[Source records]
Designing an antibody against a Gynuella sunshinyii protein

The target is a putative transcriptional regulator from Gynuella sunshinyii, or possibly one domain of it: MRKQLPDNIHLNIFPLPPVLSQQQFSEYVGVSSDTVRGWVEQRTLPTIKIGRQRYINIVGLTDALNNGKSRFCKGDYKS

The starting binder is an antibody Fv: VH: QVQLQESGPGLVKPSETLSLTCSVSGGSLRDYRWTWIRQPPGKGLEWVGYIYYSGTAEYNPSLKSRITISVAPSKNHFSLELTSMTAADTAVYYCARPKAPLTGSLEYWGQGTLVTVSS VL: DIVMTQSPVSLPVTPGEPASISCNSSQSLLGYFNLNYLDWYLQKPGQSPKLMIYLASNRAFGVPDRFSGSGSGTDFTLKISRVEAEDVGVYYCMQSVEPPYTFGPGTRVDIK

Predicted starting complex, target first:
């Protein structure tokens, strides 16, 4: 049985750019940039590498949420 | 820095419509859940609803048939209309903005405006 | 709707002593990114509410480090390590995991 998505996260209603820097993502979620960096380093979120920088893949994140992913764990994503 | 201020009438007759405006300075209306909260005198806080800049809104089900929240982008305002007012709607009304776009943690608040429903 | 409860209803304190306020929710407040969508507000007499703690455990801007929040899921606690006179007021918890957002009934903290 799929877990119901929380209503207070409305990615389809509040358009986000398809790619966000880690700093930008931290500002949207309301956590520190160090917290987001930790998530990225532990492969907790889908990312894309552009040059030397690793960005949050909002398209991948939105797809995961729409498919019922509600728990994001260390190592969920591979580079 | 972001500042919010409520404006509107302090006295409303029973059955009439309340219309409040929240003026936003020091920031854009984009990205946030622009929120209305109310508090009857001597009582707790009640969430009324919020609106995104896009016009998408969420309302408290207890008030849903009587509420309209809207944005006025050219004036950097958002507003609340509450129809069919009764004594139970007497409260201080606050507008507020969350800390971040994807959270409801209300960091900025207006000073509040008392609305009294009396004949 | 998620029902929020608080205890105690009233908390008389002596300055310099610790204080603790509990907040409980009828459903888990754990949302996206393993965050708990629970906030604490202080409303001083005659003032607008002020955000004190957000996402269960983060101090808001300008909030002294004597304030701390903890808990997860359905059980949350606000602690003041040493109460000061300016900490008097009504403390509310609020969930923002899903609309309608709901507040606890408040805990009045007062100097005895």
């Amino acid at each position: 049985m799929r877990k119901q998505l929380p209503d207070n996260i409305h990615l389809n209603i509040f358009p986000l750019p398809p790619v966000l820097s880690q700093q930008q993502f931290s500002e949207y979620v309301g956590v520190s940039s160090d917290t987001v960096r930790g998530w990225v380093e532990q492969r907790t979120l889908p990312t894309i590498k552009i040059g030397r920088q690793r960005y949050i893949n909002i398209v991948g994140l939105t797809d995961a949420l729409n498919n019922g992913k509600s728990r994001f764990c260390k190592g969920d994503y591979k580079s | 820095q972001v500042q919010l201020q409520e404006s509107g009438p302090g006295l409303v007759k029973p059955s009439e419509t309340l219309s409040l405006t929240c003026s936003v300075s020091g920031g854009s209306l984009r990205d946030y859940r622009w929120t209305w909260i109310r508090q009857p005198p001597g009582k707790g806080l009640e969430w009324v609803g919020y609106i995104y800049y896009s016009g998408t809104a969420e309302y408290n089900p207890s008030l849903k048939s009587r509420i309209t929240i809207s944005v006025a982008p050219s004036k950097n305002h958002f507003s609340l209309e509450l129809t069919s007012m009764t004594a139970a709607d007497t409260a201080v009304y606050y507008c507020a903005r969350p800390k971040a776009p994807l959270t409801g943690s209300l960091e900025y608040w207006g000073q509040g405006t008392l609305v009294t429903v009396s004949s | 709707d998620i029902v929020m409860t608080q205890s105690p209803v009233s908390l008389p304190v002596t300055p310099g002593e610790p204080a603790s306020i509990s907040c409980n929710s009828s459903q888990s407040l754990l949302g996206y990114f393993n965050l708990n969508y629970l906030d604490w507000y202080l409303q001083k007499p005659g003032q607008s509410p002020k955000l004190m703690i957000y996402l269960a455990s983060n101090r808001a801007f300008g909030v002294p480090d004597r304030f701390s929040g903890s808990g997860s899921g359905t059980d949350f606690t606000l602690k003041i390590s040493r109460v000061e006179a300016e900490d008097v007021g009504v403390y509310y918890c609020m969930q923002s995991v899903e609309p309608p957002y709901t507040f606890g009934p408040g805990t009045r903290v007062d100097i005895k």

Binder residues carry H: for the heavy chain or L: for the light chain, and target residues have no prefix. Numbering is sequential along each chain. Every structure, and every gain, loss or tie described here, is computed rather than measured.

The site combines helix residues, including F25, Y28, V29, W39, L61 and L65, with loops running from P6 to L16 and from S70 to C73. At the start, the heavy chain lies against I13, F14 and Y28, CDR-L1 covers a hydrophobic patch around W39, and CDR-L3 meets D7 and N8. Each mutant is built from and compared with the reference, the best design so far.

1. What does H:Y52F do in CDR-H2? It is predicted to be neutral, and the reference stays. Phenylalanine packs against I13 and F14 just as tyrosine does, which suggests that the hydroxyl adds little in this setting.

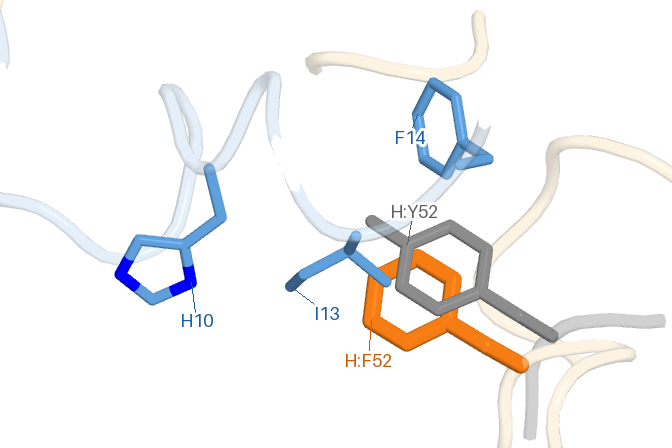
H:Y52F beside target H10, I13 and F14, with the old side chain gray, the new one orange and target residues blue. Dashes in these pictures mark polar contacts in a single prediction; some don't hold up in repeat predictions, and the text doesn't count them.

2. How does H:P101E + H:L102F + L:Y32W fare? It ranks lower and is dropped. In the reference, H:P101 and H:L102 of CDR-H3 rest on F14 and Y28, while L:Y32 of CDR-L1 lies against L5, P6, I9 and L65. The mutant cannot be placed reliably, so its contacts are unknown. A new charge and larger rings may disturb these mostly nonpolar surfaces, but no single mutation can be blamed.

§ WORK TO BE COMPLETED:
Repeat the records above exactly, leaving out any pictures they contain.

§ ANSWER SPACE:
Designing an antibody against a Gynuella sunshinyii protein

The target is a putative transcriptional regulator from Gynuella sunshinyii, or possibly one domain of it: MRKQLPDNIHLNIFPLPPVLSQQQFSEYVGVSSDTVRGWVEQRTLPTIKIGRQRYINIVGLTDALNNGKSRFCKGDYKS

The starting binder is an antibody Fv: VH: QVQLQESGPGLVKPSETLSLTCSVSGGSLRDYRWTWIRQPPGKGLEWVGYIYYSGTAEYNPSLKSRITISVAPSKNHFSLELTSMTAADTAVYYCARPKAPLTGSLEYWGQGTLVTVSS VL: DIVMTQSPVSLPVTPGEPASISCNSSQSLLGYFNLNYLDWYLQKPGQSPKLMIYLASNRAFGVPDRFSGSGSGTDFTLKISRVEAEDVGVYYCMQSVEPPYTFGPGTRVDIK

Predicted starting complex, target first:
């Protein structure tokens, strides 16, 4: 049985750019940039590498949420 | 820095419509859940609803048939209309903005405006 | 709707002593990114509410480090390590995991 998505996260209603820097993502979620960096380093979120920088893949994140992913764990994503 | 201020009438007759405006300075209306909260005198806080800049809104089900929240982008305002007012709607009304776009943690608040429903 | 409860209803304190306020929710407040969508507000007499703690455990801007929040899921606690006179007021918890957002009934903290 799929877990119901929380209503207070409305990615389809509040358009986000398809790619966000880690700093930008931290500002949207309301956590520190160090917290987001930790998530990225532990492969907790889908990312894309552009040059030397690793960005949050909002398209991948939105797809995961729409498919019922509600728990994001260390190592969920591979580079 | 972001500042919010409520404006509107302090006295409303029973059955009439309340219309409040929240003026936003020091920031854009984009990205946030622009929120209305109310508090009857001597009582707790009640969430009324919020609106995104896009016009998408969420309302408290207890008030849903009587509420309209809207944005006025050219004036950097958002507003609340509450129809069919009764004594139970007497409260201080606050507008507020969350800390971040994807959270409801209300960091900025207006000073509040008392609305009294009396004949 | 998620029902929020608080205890105690009233908390008389002596300055310099610790204080603790509990907040409980009828459903888990754990949302996206393993965050708990629970906030604490202080409303001083005659003032607008002020955000004190957000996402269960983060101090808001300008909030002294004597304030701390903890808990997860359905059980949350606000602690003041040493109460000061300016900490008097009504403390509310609020969930923002899903609309309608709901507040606890408040805990009045007062100097005895």
């Amino acid at each position: 049985m799929r877990k119901q998505l929380p209503d207070n996260i409305h990615l389809n209603i509040f358009p986000l750019p398809p790619v966000l820097s880690q700093q930008q993502f931290s500002e949207y979620v309301g956590v520190s940039s160090d917290t987001v960096r930790g998530w990225v380093e532990q492969r907790t979120l889908p990312t894309i590498k552009i040059g030397r920088q690793r960005y949050i893949n909002i398209v991948g994140l939105t797809d995961a949420l729409n498919n019922g992913k509600s728990r994001f764990c260390k190592g969920d994503y591979k580079s | 820095q972001v500042q919010l201020q409520e404006s509107g009438p302090g006295l409303v007759k029973p059955s009439e419509t309340l219309s409040l405006t929240c003026s936003v300075s020091g920031g854009s209306l984009r990205d946030y859940r622009w929120t209305w909260i109310r508090q009857p005198p001597g009582k707790g806080l009640e969430w009324v609803g919020y609106i995104y800049y896009s016009g998408t809104a969420e309302y408290n089900p207890s008030l849903k048939s009587r509420i309209t929240i809207s944005v006025a982008p050219s004036k950097n305002h958002f507003s609340l209309e509450l129809t069919s007012m009764t004594a139970a709607d007497t409260a201080v009304y606050y507008c507020a903005r969350p800390k971040a776009p994807l959270t409801g943690s209300l960091e900025y608040w207006g000073q509040g405006t008392l609305v009294t429903v009396s004949s | 709707d998620i029902v929020m409860t608080q205890s105690p209803v009233s908390l008389p304190v002596t300055p310099g002593e610790p204080a603790s306020i509990s907040c409980n929710s009828s459903q888990s407040l754990l949302g996206y990114f393993n965050l708990n969508y629970l906030d604490w507000y202080l409303q001083k007499p005659g003032q607008s509410p002020k955000l004190m703690i957000y996402l269960a455990s983060n101090r808001a801007f300008g909030v002294p480090d004597r304030f701390s929040g903890s808990g997860s899921g359905t059980d949350f606690t606000l602690k003041i390590s040493r109460v000061e006179a300016e900490d008097v007021g009504v403390y509310y918890c609020m969930q923002s995991v899903e609309p309608p957002y709901t507040f606890g009934p408040g805990t009045r903290v007062d100097i005895k």

Binder residues carry H: for the heavy chain or L: for the light chain, and target residues have no prefix. Numbering is sequential along each chain. Every structure, and every gain, loss or tie described here, is computed rather than measured.

The site combines helix residues, including F25, Y28, V29, W39, L61 and L65, with loops running from P6 to L16 and from S70 to C73. At the start, the heavy chain lies against I13, F14 and Y28, CDR-L1 covers a hydrophobic patch around W39, and CDR-L3 meets D7 and N8. Each mutant is built from and compared with the reference, the best design so far.

1. What does H:Y52F do in CDR-H2? It is predicted to be neutral, and the reference stays. Phenylalanine packs against I13 and F14 just as tyrosine does, which suggests that the hydroxyl adds little in this setting.

H:Y52F beside target H10, I13 and F14, with the old side chain gray, the new one orange and target residues blue. Dashes in these pictures mark polar contacts in a single prediction; some don't hold up in repeat predictions, and the text doesn't count them.

2. How does H:P101E + H:L102F + L:Y32W fare? It ranks lower and is dropped. In the reference, H:P101 and H:L102 of CDR-H3 rest on F14 and Y28, while L:Y32 of CDR-L1 lies against L5, P6, I9 and L65. The mutant cannot be placed reliably, so its contacts are unknown. A new charge and larger rings may disturb these mostly nonpolar surfaces, but no single mutation can be blamed.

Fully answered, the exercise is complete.